--- Extracted material ---

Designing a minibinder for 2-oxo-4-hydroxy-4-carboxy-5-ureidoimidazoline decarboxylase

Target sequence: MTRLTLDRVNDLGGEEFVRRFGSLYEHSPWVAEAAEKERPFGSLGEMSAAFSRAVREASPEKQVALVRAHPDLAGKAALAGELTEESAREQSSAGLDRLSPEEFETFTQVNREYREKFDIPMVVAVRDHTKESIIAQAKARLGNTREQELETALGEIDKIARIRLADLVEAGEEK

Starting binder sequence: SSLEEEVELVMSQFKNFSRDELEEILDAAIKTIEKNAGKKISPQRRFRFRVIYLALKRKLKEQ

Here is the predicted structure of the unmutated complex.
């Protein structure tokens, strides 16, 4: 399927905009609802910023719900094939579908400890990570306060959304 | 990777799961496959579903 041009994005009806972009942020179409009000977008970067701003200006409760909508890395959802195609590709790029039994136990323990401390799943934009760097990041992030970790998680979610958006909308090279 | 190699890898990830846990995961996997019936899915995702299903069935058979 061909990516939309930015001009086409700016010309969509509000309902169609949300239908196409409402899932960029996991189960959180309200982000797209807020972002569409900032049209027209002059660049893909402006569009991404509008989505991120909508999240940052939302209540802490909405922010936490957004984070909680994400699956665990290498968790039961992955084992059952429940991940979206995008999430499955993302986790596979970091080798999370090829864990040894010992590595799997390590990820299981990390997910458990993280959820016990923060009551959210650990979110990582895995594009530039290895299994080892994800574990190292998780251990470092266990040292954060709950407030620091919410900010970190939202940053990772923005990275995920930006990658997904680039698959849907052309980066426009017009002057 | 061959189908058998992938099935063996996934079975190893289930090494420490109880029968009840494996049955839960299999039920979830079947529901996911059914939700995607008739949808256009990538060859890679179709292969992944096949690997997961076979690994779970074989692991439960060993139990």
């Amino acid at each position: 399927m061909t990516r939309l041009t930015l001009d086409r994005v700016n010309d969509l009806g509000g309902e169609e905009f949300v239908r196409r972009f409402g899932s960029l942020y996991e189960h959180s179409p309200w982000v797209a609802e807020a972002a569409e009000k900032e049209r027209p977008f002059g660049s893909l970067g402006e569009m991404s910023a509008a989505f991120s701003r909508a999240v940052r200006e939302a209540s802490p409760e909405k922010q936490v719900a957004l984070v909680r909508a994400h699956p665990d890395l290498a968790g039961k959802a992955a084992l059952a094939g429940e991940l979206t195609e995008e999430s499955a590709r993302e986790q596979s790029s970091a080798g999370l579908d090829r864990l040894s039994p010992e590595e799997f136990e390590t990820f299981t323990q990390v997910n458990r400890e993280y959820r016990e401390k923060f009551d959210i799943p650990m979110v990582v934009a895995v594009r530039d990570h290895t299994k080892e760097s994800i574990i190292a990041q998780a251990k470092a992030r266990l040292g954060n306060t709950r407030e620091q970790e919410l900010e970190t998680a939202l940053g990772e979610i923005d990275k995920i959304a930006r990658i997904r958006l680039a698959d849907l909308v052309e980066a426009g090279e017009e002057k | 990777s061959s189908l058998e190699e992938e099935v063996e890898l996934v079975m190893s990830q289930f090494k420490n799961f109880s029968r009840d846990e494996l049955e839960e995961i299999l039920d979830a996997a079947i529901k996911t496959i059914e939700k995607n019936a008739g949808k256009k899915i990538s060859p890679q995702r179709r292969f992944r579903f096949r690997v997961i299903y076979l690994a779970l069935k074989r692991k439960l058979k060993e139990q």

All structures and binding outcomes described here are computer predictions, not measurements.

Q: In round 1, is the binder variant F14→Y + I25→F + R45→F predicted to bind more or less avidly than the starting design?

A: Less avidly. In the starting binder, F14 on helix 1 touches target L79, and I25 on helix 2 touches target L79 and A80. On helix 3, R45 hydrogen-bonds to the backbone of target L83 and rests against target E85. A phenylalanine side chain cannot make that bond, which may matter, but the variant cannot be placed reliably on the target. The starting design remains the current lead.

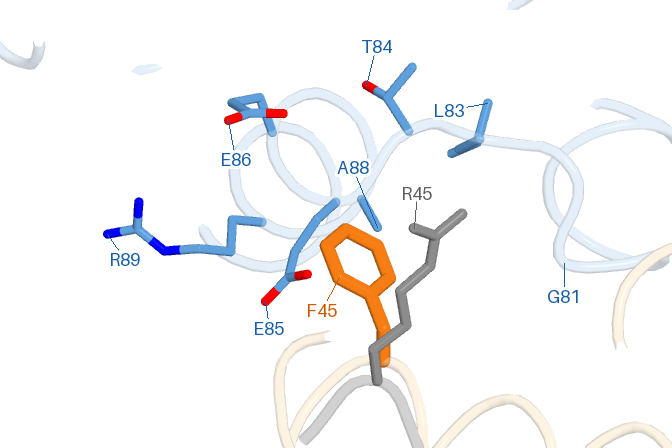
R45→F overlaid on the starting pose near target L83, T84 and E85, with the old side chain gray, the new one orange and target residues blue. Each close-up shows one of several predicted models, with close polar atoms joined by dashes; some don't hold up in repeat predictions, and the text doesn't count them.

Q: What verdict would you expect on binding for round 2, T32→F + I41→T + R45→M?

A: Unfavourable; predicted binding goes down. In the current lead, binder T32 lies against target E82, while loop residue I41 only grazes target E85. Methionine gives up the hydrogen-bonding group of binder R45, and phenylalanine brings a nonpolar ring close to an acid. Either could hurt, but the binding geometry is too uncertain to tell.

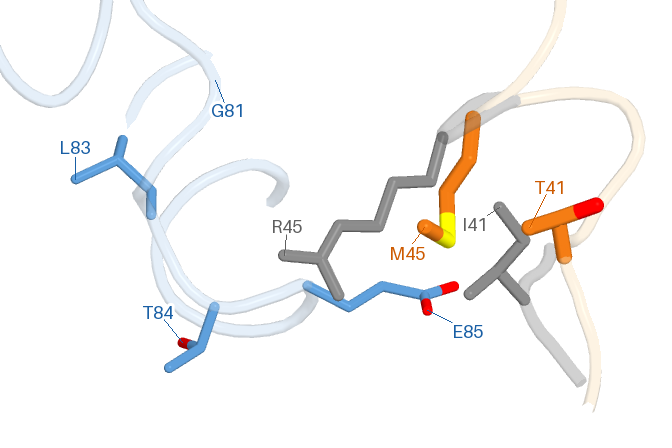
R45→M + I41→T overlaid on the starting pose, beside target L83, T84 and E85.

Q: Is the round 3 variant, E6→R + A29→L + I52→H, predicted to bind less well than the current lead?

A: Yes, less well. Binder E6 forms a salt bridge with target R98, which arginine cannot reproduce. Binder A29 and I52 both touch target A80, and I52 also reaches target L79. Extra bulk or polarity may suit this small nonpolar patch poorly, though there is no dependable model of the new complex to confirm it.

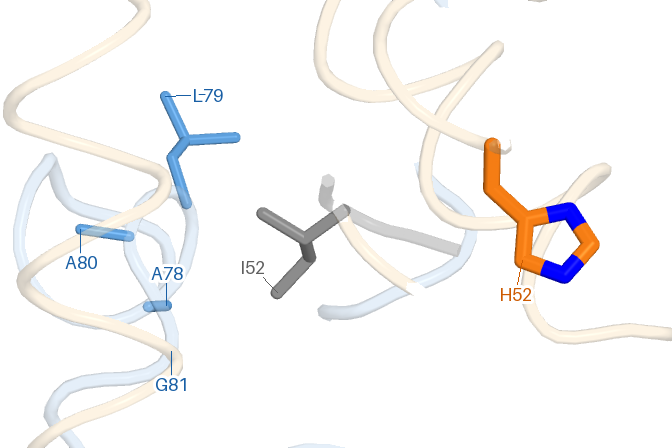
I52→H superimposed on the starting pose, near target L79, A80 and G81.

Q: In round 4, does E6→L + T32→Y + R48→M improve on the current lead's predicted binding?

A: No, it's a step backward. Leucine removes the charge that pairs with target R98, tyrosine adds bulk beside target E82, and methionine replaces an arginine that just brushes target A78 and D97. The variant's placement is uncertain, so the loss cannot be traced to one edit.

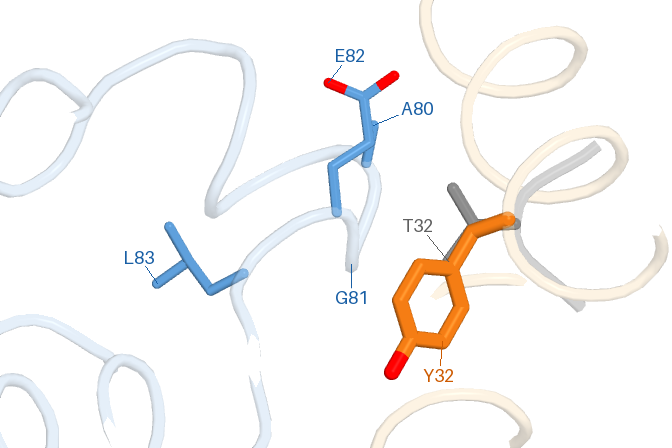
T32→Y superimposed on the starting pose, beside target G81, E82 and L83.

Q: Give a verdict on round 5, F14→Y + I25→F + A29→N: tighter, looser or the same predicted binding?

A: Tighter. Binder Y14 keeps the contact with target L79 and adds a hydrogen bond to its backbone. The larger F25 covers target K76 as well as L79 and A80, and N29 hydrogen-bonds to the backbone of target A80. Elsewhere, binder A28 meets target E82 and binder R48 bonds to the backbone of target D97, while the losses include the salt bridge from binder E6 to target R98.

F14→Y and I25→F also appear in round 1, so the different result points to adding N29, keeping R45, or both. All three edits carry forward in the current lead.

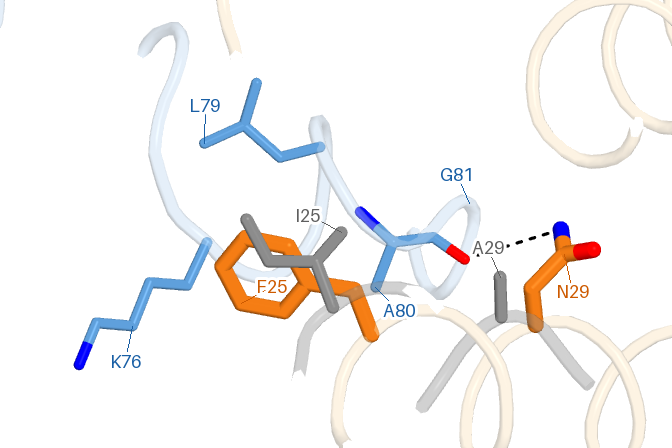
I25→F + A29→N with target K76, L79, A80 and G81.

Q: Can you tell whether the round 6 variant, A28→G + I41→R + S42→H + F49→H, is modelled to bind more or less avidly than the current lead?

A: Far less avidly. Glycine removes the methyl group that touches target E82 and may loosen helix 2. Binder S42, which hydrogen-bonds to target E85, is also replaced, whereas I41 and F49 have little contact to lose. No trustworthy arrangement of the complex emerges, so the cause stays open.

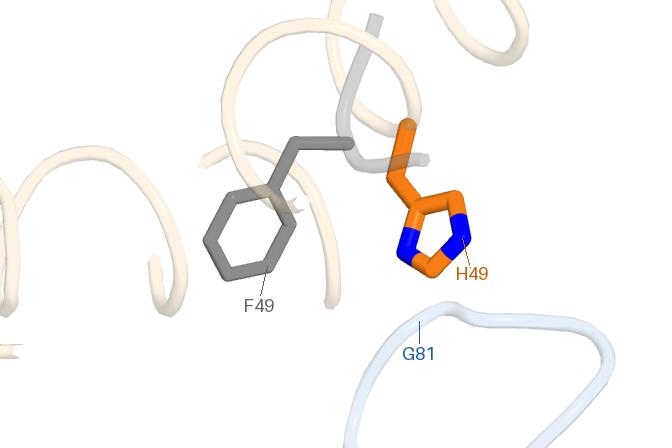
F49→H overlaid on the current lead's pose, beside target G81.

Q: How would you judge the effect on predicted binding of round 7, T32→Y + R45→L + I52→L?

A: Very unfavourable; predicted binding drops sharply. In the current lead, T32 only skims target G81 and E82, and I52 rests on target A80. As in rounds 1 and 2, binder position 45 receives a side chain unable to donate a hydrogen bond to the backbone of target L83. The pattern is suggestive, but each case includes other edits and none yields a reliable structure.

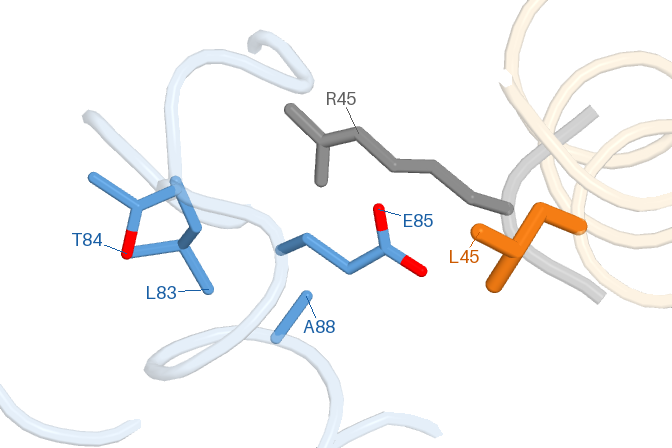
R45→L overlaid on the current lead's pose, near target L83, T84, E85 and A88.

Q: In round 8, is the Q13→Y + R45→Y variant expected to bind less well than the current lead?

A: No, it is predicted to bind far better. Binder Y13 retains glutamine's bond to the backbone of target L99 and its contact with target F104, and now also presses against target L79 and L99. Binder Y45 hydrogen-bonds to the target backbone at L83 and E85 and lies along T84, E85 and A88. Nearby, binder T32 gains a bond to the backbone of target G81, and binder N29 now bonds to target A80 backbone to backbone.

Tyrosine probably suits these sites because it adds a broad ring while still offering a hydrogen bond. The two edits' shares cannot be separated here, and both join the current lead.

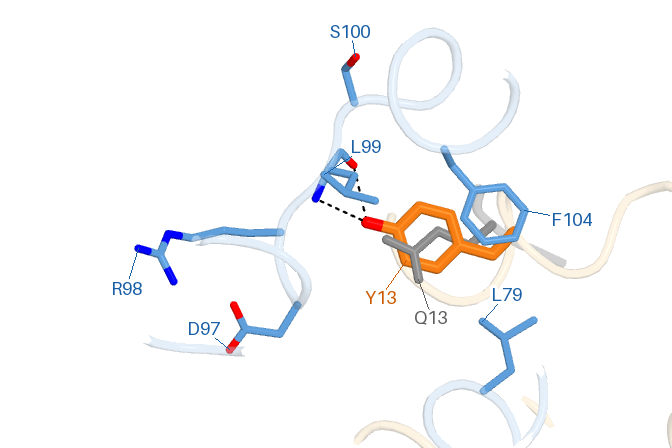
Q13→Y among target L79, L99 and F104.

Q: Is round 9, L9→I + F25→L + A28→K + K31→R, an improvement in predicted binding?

---

▸ What to do
If a line in the material contains the word "superimposed", copy that line.

▸ Response area
I52→H superimposed on the starting pose, near target L79, A80 and G81.
T32→Y superimposed on the starting pose, beside target G81, E82 and L83.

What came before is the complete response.